Dextromethorphan.⁸ The FDA approved dextromethorphan in 1954 as an antitussive, yet the mechanism of action of this effect eludes us to this day. Over the decades, dextromethorphan has been extensively studied; additional receptor activities identified include agonism of the S1R, uncompetitive antagonism of the NMDA-glutamate receptor, and antagonism of the serotonin transporter. The novel antidepressant dextromethorphan/bupropion combination was FDA approved in 2022 and, although the definitive mechanism of action is not known, it is hypothesized that S1R agonism contributes to its antidepressant effect.

The Story Continues

It has been 50 years since the discovery of S1R, and a remarkable amount of functional activity has been delineated. Despite this, it remains clinically hidden in the shadows of our nomenclature.

S1Rs orchestrate so many divergent mechanisms throughout the neurons, microglia, and astrocytes, so it is easy to become overwhelmed when attempting to understand the full story as we know it.

Now it is your turn to add to the story by learning more and leveraging that information as you consider psychopharmacological options for your patients. Let the curiosity continue!

Dr Miller is Medical Director, Brain Health, Exeter, New Hampshire; Editor in Chief, Psychiatric Times; Volunteer Consulting Psychiatrist, Seacoast Mental Health Center, Exeter; Consulting Psychiatrist, Insight Meditation Society, Barre, Massachusetts.

References

1. Maurice T, Su TP. The pharmacology of sigma-1 receptors. Pharmacol Ther. 2009;124(2):195-206.

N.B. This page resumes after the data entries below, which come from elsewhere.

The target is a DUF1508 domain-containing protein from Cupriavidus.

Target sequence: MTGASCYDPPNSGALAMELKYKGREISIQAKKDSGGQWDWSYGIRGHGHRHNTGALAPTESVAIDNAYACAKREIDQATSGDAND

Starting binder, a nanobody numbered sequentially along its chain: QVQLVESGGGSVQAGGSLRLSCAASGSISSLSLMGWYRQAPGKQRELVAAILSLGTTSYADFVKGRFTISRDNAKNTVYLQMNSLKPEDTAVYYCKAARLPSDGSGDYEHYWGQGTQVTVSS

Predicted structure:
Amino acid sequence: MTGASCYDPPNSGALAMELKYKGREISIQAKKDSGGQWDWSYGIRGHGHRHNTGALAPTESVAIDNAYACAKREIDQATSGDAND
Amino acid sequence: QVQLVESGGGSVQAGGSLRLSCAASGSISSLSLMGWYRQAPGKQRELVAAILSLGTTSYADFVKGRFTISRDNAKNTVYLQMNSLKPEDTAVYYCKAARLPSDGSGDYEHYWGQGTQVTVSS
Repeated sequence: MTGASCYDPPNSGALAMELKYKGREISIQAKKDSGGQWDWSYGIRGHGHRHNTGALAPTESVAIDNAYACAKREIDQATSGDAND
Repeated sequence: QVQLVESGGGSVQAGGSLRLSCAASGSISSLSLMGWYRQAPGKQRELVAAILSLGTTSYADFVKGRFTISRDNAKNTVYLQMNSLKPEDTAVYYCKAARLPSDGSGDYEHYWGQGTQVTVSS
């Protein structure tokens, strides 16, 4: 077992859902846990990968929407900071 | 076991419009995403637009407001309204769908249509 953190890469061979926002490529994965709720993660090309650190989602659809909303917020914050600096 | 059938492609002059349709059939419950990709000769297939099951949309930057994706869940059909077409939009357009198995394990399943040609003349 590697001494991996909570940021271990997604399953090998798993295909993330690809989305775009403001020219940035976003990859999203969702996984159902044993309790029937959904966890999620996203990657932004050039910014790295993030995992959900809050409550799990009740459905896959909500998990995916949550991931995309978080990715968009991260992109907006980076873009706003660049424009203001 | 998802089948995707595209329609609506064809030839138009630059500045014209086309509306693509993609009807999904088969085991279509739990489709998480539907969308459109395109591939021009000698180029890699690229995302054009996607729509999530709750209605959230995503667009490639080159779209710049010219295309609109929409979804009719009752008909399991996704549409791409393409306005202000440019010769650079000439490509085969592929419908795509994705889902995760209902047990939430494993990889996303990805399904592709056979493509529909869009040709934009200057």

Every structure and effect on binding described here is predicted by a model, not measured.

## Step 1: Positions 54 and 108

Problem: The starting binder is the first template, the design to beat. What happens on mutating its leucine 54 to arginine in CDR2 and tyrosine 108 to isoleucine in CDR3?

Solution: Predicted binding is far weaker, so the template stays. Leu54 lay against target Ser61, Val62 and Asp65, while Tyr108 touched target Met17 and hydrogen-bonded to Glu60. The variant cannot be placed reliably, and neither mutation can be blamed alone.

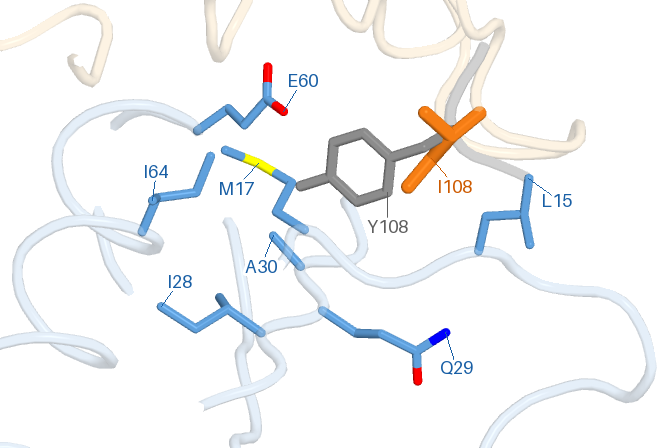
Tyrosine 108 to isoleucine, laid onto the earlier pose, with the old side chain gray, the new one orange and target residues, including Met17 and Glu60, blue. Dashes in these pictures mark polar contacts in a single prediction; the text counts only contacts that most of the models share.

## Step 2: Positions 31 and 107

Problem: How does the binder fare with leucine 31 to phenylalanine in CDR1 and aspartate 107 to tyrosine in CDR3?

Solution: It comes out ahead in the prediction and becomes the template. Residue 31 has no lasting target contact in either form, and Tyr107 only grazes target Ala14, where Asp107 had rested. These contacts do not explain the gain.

2. Eskandari K, Bélanger SM, Lachance V, Kourrich S. Repurposing sigma-1 receptor-targeting drugs for therapeutic advances in neurodegenerative disorders. Pharmaceuticals (Basel). 2025;18(5):700.

3. Yang K, Wang C, Sun T. The roles of intracellular chaperone proteins, sigma receptors, in Parkinson’s disease (PD) and major depressive disorder (MDD). Front Pharmacol. 2019;10:528.

4. Ren P, Wang J, Li N, et al. Sigma-1 receptors in depression: mechanism and therapeutic development. Front Pharmacol. 2022;13:925879.

5. Nguyen L, Lucke-Wold BP, Mookerjee SA, et al. Role of sigma-1 receptors in neurodegenerative diseases. J Pharmacol Sci. 2015;127(1):17-29.

6. Narita N, Hashimoto K, Tomitaka S, Minabe Y. Interactions of selective serotonin reuptake inhibitors with subtypes of sigma receptors in rat brain. Eur J Pharmacol. 1996;307(1):117-119.

7. Hashimoto Y, Suzuki T, Hashimoto K. Old drug fluvoxamine, new hope for COVID-19. Eur Arch Psychiatry Clin Neurosci. 2022;272(1):161-163.

8. Xiao N, Yin L, Teopiz KM, et al. The sigma-1 receptor: a mechanistically-informed therapeutic target for antidepressants. Expert Opin Ther Targets. 2025;29(6):345-359.